Hydrogen or Double the Trucks
Hydrogen HGV decarbonisation UK – the logistics reality behind keeping freight moving without doubling the fleet.

Hydrogen HGV decarbonisation UK isn’t a slogan — it’s the fork in the road for British logistics. Either we embrace hydrogen for heavy fleets, or we double the number of trucks to haul the same freight. No manifesto required; just physics and business reality.
“If we don’t get weight allowances up for double-decks, we’ll need hydrogen — or we’ll double the number of trucks.” — Clifford Smith, Fleet Engineering Manager, Tesco (Motor Transport Decarbonisation Summit 2025)
Why battery trucks can’t carry the load
Battery-electric trucks are great for city drops and short-haul routes. But for 40-tonne HGVs pounding up and down the M62, batteries steal payload, time and cash. Bigger batteries mean smaller payloads; smaller payloads mean more trucks; more trucks mean congestion and chaos. That’s not decarbonisation — that’s a logistics migraine with better PR.
Hydrogen keeps the system moving
Hydrogen isn’t a fantasy tech; it’s the pragmatic middle ground. Fast refuelling, full payloads, real range — everything fleets already rely on diesel for. In Germany and the Netherlands, hydrogen HGV decarbonisation is already a functioning reality. The UK, as ever, is playing catch-up — but at least the map’s in hand.
Where hydrogen fits best
- Long-haul & high-utilisation routes where range matters.
- Double-deck and weight-limited ops where payload is everything.
- Multi-shift fleets where hours on chargers kill turnaround.
Policy and weight allowances
Hydrogen HGV decarbonisation UK won’t happen through subsidies alone. We need weight allowances that reflect real-world payloads, not political optics. If the rules don’t change, even perfect technology can’t save the economics. Get the policy right, and operators will do the rest.
Learn more about hydrogen deployment
For deeper reading, check out:
Hydrogen Internal Combustion – the pragmatic guide and
UK Hydrogen Policy 2025.
For broader context on the industry, see
Motor Transport, who’ve been tracking operator trials and infrastructure progress across Europe.
Bottom line
Hydrogen or double the trucks. One path cuts emissions and keeps freight moving.
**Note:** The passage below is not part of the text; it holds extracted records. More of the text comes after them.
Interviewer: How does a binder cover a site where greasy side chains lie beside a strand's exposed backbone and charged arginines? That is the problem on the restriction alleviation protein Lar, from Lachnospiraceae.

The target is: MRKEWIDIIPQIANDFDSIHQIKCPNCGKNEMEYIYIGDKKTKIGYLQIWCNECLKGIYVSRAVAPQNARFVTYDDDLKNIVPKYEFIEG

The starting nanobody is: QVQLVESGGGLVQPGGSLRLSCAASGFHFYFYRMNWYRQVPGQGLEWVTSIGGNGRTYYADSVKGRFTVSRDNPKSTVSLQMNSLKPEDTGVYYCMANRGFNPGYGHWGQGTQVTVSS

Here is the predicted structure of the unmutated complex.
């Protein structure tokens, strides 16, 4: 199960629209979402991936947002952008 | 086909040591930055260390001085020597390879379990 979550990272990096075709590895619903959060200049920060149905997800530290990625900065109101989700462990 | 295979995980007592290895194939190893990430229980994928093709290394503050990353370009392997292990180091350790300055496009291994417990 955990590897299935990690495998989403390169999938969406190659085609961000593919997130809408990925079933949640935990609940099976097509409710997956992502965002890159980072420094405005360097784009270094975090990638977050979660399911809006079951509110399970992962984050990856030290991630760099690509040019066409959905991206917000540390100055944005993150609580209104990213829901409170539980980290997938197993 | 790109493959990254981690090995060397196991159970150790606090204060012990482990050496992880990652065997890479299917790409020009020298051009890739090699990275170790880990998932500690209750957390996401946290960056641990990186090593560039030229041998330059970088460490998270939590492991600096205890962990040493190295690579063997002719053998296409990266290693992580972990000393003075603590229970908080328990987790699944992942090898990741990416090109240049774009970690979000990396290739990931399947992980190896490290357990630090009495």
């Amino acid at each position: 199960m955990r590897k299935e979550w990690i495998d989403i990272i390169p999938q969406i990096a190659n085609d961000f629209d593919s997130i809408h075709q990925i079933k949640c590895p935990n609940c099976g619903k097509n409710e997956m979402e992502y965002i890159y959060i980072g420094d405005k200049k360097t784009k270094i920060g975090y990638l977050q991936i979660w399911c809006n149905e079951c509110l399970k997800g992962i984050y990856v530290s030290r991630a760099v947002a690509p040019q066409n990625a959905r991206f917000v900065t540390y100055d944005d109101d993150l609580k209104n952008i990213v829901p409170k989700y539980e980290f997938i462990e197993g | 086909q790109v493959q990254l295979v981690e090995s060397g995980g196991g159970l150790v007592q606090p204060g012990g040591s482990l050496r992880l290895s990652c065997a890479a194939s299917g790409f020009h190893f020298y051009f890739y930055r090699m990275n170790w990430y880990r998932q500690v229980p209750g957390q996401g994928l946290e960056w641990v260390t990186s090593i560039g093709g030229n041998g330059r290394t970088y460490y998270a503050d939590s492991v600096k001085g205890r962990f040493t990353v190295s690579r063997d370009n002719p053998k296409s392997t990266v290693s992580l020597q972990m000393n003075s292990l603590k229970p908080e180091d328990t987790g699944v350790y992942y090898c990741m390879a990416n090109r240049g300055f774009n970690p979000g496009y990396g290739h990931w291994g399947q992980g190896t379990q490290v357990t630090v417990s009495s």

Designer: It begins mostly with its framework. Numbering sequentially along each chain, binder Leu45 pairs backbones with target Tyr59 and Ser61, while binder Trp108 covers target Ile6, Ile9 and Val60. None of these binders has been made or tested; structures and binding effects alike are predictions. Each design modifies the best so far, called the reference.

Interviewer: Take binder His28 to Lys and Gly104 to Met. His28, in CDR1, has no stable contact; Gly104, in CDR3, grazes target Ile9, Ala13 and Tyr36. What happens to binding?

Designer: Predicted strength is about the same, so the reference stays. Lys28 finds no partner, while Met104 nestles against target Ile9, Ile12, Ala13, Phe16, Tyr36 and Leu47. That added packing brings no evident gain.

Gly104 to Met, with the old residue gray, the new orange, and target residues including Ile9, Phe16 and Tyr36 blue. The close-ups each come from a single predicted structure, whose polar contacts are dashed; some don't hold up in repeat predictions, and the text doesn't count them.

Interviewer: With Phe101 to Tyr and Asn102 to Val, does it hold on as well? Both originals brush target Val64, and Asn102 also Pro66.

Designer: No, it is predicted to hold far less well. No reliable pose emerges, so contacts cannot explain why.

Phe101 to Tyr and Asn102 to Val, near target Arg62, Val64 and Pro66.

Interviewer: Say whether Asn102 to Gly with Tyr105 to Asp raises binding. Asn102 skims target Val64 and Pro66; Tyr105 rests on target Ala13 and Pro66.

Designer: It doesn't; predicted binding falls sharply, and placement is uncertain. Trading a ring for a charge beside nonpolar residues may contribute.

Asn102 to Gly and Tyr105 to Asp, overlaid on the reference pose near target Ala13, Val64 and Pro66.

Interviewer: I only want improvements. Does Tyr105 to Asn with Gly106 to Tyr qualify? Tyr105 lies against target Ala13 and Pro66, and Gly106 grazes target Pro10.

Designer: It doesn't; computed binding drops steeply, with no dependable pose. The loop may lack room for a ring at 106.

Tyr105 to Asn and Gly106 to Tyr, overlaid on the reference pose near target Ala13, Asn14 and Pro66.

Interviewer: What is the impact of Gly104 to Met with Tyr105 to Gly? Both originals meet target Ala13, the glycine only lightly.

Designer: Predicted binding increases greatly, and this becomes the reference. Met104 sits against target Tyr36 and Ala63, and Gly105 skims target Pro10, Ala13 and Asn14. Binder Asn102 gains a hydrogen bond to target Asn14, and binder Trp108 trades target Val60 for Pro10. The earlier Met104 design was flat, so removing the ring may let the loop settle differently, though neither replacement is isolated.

The other clogs Britain’s roads while pretending to save them.
As highlighted by Motor Transport,
hydrogen infrastructure and zero-emission logistics are no longer fringe experiments.
Tesco’s hydrogen trucks and UK fleet trials prove that hydrogen HGV decarbonisation UK efforts are
commercially viable when aligned with government-backed road freight programmes.
Decarbonising road freight isn’t optional — it’s operational survival.
Credit: Motor Transport, Decarbonisation Summit 2025.
#hydrogen #HGV #logistics #decarbonisation #infrastructure #congestion #MotorTransport #Tesco #netzero
FAQ
Is hydrogen always better than battery-electric for HGVs?
No. BEVs win for short-haul and back-to-base operations. Hydrogen takes the lead for heavy payloads, long distances, and quick turnaround — the backbone of hydrogen HGV decarbonisation UK.
Why is payload so critical?
If you lose payload to battery weight, you need more trucks for the same freight. More trucks equal more congestion. Hydrogen preserves payload and range simultaneously.
Where can I follow industry progress?
Visit Motor Transport for updates on fleet trials, infrastructure, and zero-emission HGV rollout.